The key to attracting amphibians is to create a suitable habitat for them.
Ladybugs
Ladybugs, also known as lady beetles or ladybird beetles, are some of the most famously beneficial garden insects. They're beloved not just for their iconic appearance, but also for preying on aphids, scale insects, leafhoppers, mites and other crop pests.
Green lacewings
Like ladybugs, green lacewings are important predators of soft-bodied insects and insect eggs, according to University of Kentucky entomologist Ric Bessin, who writes that, while underappreciated, "their contribution to insect control is immense."
Snakes
Snakes and lizards
Snakes have a knack for scaring people, making it hard for some gardeners to accept them as allies.
Garter snakes, for example, are known to prey on crop-damaging herbivores like slugs, snails, and grasshoppers, as well as larger pests like rodents.
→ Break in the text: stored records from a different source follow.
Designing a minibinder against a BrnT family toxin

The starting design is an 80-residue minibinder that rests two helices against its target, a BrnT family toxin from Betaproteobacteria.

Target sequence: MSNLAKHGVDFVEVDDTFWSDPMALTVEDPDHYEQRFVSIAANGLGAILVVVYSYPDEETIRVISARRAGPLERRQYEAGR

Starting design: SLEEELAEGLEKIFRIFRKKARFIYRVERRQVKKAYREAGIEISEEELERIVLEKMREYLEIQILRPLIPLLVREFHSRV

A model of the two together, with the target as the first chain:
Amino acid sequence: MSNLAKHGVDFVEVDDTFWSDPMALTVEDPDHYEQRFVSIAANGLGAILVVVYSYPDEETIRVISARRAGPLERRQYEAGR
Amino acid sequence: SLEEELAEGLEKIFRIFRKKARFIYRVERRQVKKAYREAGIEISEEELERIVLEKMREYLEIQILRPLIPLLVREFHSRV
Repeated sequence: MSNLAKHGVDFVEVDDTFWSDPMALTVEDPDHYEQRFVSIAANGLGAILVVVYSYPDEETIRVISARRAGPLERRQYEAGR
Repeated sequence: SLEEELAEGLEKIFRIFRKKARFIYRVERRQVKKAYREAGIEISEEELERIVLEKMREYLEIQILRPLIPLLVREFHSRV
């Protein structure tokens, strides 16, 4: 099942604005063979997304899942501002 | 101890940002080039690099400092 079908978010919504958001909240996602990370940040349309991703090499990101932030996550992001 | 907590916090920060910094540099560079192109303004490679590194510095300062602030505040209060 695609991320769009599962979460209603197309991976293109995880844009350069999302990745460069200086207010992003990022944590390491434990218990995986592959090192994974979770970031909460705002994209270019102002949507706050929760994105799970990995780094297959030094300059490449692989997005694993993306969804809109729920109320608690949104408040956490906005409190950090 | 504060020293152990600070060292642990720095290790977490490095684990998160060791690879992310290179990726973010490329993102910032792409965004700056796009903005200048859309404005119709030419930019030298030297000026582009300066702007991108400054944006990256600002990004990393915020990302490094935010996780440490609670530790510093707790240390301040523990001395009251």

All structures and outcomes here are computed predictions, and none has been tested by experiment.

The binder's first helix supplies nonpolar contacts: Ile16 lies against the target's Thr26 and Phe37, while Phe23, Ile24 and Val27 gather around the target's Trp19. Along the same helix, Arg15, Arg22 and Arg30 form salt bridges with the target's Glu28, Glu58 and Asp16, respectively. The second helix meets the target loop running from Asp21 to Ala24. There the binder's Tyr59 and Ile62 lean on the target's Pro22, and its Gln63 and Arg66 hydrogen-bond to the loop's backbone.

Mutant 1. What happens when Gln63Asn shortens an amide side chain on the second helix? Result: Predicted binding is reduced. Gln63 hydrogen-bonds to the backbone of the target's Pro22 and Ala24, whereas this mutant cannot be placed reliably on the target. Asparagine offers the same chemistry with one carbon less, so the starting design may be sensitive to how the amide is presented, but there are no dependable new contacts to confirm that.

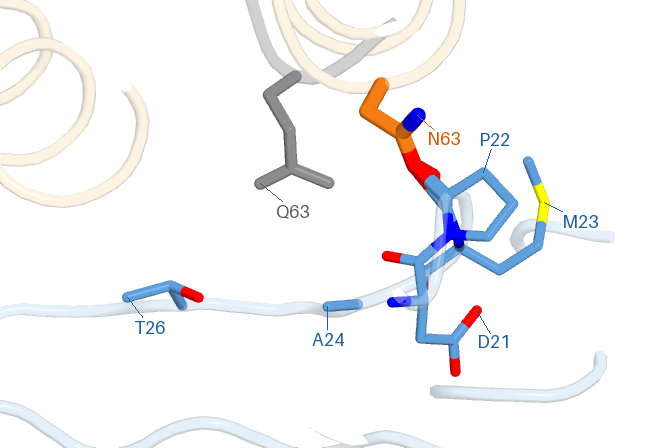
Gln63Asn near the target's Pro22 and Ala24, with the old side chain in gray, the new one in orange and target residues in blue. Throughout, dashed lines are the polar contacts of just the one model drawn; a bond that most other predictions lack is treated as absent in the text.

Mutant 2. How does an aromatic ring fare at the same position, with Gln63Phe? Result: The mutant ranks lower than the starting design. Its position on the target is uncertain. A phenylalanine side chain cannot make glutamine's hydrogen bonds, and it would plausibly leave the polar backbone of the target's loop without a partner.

If you just can't tolerate snakes, some other reptiles fill a similar ecological role. Many lizards, for example, feed on slugs, snails, and leaf-munching insects like beetles, caterpillars, and grasshoppers.
Turtles
Turtles have wide-ranging diets that may be largely vegetarian, but certain types — like North American box turtles — also eat garden pests such as snails, slugs, and beetles.
Spiders
Like bats and snakes, spiders are unfairly typecast as scary. Their venom is meant for much smaller prey, including insects that cause more trouble than any arachnid. House spiders patrol our homes for pests like flies, mosquitoes, fleas, and roaches, and outdoor spiders can play even more valuable roles in farms and gardens.
Wasps
Wasps are a diverse group of insects, with some offering more perks than others.
Certain parasitoid wasps are used as biological control agents to combat major agricultural pests.
Garden
Some of these animals are known to be predators and pests but we should not outweigh their benefit in nature. We should also consider and respect the cycle of the food chain.
“Every single living thing is food to at least one living thing.”